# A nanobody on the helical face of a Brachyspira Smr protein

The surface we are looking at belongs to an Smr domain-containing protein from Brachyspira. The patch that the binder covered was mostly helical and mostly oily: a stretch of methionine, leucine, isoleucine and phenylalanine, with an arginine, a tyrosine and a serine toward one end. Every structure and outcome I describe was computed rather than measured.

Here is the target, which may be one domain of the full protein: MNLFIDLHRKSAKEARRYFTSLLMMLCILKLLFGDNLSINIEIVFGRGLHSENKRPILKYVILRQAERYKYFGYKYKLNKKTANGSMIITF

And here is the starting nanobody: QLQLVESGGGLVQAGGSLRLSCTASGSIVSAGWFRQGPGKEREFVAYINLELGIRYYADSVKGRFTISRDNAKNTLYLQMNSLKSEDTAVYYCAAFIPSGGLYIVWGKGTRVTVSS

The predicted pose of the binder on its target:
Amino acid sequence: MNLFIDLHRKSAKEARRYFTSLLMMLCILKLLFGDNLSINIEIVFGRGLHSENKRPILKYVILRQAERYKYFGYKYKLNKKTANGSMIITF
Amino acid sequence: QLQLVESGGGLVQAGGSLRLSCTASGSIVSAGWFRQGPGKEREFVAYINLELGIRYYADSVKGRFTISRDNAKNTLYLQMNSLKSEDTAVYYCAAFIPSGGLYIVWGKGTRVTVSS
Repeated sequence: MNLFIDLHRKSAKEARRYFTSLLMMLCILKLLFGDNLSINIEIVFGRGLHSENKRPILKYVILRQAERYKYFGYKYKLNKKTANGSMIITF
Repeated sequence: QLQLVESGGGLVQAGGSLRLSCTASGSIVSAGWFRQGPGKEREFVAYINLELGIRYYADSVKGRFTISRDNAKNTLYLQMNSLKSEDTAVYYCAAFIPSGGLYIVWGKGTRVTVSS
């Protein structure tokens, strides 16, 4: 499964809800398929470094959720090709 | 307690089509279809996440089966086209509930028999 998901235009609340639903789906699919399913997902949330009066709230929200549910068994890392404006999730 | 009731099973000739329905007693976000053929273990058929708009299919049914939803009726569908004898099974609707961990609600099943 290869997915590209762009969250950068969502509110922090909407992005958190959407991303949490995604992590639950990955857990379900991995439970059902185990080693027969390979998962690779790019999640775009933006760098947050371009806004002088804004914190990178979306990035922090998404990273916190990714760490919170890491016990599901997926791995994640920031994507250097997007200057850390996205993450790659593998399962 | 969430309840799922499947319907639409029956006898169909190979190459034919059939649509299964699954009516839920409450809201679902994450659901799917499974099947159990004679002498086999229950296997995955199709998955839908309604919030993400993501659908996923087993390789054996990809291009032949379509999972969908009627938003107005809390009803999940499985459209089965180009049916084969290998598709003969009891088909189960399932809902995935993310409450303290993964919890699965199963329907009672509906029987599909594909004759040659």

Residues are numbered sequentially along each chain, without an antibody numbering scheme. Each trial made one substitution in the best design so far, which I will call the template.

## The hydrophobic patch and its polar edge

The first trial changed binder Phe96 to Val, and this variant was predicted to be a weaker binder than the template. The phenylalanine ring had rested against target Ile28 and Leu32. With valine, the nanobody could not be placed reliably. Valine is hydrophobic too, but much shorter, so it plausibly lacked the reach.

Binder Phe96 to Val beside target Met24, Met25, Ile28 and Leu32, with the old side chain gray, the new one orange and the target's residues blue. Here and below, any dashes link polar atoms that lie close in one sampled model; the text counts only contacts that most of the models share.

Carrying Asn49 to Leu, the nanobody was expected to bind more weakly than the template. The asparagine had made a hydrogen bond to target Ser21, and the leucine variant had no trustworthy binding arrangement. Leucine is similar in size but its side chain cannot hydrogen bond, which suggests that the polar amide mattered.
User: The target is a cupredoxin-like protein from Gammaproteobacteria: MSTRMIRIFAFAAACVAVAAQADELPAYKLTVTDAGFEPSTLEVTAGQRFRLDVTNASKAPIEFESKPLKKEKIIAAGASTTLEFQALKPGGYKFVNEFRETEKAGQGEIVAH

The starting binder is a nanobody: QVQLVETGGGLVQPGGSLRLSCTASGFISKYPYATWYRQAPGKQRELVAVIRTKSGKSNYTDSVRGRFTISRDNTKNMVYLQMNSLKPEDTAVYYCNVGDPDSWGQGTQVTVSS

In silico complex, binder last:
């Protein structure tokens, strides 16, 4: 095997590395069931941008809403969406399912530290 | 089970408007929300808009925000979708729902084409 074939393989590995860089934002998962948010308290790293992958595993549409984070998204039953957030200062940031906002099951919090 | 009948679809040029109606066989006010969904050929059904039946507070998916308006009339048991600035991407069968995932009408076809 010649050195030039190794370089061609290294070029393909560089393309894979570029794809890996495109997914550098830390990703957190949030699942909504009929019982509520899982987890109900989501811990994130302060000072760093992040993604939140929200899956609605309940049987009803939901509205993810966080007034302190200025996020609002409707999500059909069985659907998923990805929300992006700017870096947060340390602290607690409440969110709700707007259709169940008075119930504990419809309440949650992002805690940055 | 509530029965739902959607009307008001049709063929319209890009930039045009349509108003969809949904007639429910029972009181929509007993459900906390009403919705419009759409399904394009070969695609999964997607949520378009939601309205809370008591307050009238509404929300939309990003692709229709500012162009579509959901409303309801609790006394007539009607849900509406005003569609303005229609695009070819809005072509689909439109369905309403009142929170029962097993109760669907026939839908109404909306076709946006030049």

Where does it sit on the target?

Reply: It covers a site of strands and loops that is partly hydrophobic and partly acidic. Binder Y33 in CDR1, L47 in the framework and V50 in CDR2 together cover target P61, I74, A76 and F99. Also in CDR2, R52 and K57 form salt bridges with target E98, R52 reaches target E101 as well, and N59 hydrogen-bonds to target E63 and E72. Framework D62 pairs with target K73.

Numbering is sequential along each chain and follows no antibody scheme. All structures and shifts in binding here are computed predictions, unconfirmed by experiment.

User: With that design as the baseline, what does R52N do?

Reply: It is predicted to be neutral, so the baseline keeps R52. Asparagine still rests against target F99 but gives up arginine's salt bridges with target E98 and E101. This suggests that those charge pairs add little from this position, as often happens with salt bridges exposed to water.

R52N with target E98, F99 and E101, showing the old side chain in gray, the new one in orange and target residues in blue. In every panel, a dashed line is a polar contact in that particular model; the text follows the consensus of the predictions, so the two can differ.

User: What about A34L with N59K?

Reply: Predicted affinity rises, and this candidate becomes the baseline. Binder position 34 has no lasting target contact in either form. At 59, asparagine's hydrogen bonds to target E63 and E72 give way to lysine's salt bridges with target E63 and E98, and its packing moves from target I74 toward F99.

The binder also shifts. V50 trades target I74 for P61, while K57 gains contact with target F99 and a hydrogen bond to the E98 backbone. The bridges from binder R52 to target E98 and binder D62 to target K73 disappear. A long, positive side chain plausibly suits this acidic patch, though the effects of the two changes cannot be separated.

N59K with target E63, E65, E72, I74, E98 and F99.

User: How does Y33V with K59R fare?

* Aim of the task
Where a line in the entries holds the word "side", copy that line.

* Task solution
Binder Phe96 to Val beside target Met24, Met25, Ile28 and Leu32, with the old side chain gray, the new one orange and the target's residues blue. Here and below, any dashes link polar atoms that lie close in one sampled model; the text counts only contacts that most of the models share.
Carrying Asn49 to Leu, the nanobody was expected to bind more weakly than the template. The asparagine had made a hydrogen bond to target Ser21, and the leucine variant had no trustworthy binding arrangement. Leucine is similar in size but its side chain cannot hydrogen bond, which suggests that the polar amide mattered.
R52N with target E98, F99 and E101, showing the old side chain in gray, the new one in orange and target residues in blue. In every panel, a dashed line is a polar contact in that particular model; the text follows the consensus of the predictions, so the two can differ.
The binder also shifts. V50 trades target I74 for P61, while K57 gains contact with target F99 and a hydrogen bond to the E98 backbone. The bridges from binder R52 to target E98 and binder D62 to target K73 disappear. A long, positive side chain plausibly suits this acidic patch, though the effects of the two changes cannot be separated.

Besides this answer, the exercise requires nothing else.